For Kowarick, the key to understanding the political logic of this paradoxical situation are the notions of private citizen and public sub-citizen – the public space is governed not by explicit and universal rules, but by criteria of inclusion and exclusion of rights and duties marked by favoritism, willpower and violence. Thus, the primacy of the private citizen is established, “the one who with his effort and perseverance, won in life, because he built his own house for many and painful years”.

In this way, the logic of self-production of housing, a place for workers in the city, is perversely intertwined with the logic of concentration of power and its perpetuation, even under formally democratic regimes.

Finally, in the last test of Urban Writings (“Urban Investigation and Society”), the author reveals the reasons that led him to publish a book presenting (and re-discussing!) one by one the concepts that were being built throughout his intellectual path. I transcribe his words, which define the position from which Kowarick situates his speech: “The urban researcher is not an agent of social and political transformation.

Its fundamental role lies in the critical production of knowledge in the strongest and most rigorous sense of the term. Its role is subversive, that is, to revolve, disturb, disorder the state of things and ideas, upsetting the consecrated interpretation, the action considered correct and effective, the hierarchy of values ​​and the dominant rationality. Subverting means questioning and checking theories, methods and analytical categories; it also means questioning and unveiling the social practices of the most varied groups present in society's hierarchies, with special attention to the multiple values, symbols, traditions and experiences of the countless components of the popular strata”.

In times of blinding neoliberalism, it is really a pleasure to see that subversive thinkers still exist!

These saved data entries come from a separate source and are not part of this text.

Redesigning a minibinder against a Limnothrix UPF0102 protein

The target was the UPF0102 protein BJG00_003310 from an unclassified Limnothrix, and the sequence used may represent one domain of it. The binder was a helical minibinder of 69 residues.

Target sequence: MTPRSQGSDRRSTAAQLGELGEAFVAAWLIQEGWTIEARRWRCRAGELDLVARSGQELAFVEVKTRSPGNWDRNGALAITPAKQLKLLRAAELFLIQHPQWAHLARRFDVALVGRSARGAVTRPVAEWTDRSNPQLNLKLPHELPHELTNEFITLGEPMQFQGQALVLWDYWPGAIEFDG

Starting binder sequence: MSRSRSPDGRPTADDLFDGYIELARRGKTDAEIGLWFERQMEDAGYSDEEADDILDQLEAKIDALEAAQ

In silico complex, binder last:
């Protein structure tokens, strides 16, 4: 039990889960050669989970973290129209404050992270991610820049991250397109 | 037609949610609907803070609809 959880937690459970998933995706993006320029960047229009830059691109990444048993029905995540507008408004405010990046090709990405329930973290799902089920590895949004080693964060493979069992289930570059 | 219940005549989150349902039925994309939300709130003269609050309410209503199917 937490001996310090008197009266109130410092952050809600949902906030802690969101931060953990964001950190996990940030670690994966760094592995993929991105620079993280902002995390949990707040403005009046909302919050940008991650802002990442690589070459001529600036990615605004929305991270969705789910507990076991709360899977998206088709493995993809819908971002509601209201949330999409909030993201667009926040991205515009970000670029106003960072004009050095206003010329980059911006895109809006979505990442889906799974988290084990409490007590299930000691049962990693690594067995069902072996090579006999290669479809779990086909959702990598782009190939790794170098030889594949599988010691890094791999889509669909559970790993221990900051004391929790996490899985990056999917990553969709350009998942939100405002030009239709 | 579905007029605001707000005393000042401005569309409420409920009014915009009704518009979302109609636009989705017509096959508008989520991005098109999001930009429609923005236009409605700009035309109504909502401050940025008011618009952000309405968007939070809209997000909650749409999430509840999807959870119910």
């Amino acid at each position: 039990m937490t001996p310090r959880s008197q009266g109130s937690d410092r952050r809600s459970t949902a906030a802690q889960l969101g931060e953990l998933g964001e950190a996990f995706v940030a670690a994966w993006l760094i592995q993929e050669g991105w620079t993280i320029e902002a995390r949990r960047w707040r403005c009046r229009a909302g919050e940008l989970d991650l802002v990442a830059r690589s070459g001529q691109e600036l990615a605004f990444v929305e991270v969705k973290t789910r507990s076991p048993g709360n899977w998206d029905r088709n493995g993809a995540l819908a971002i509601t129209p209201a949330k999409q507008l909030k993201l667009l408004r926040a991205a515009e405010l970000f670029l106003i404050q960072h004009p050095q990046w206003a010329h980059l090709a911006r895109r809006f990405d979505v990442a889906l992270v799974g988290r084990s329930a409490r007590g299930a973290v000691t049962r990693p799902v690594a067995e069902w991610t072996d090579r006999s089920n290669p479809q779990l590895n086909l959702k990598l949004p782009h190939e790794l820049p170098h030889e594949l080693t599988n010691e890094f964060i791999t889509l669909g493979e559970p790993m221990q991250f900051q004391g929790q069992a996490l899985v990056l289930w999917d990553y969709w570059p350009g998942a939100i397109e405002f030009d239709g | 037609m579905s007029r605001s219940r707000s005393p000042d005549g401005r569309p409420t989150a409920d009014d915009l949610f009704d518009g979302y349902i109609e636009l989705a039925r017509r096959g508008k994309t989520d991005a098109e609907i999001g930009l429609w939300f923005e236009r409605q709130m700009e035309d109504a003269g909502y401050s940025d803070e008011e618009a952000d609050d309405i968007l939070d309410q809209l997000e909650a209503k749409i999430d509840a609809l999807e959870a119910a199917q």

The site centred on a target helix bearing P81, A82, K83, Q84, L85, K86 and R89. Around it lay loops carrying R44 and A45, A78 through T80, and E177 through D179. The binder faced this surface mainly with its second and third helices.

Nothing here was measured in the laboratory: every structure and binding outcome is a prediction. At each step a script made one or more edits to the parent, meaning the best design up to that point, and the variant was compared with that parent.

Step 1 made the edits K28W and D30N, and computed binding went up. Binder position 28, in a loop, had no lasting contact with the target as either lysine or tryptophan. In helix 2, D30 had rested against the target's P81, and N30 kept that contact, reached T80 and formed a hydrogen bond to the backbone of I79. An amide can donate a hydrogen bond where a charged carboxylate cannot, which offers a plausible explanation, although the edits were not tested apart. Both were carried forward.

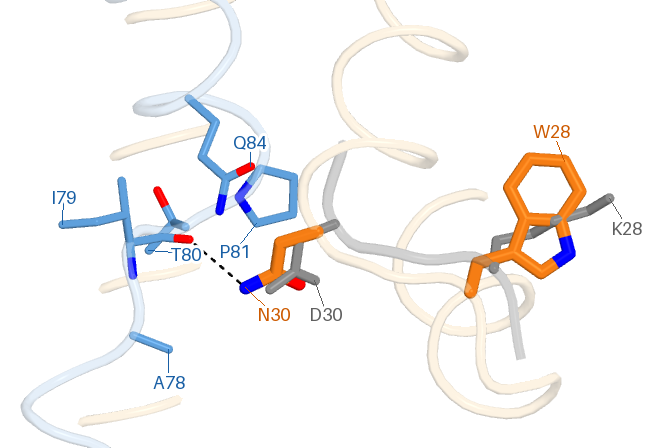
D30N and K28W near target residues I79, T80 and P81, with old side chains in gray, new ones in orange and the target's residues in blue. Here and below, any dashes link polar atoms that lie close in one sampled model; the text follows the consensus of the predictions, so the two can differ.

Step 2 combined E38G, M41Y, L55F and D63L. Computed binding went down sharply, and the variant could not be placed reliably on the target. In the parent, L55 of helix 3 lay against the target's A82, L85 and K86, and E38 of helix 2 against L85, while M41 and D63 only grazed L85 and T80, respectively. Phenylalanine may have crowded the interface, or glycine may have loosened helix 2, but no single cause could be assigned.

In time: one more trace of the author's sensitivity: the book is punctuated by the strong and precise photographs of Tomás Rezende. These are not illustrations, but a dialogue that the text establishes with another discourse – that of the image –, which also gradually reveals the marks of exclusion in the powerful city of São Paulo.

*Raquel Rolnik is a professor at the Faculty of Architecture and Urbanism at USP. Author, among other books, of war of places (Boitempo).

Originally published on Journal of Reviews, nº 65, on 12/08/2000.

Reference


Lucio Kowarick. Urban Writings. São Paulo, Editora 34, 144 pages.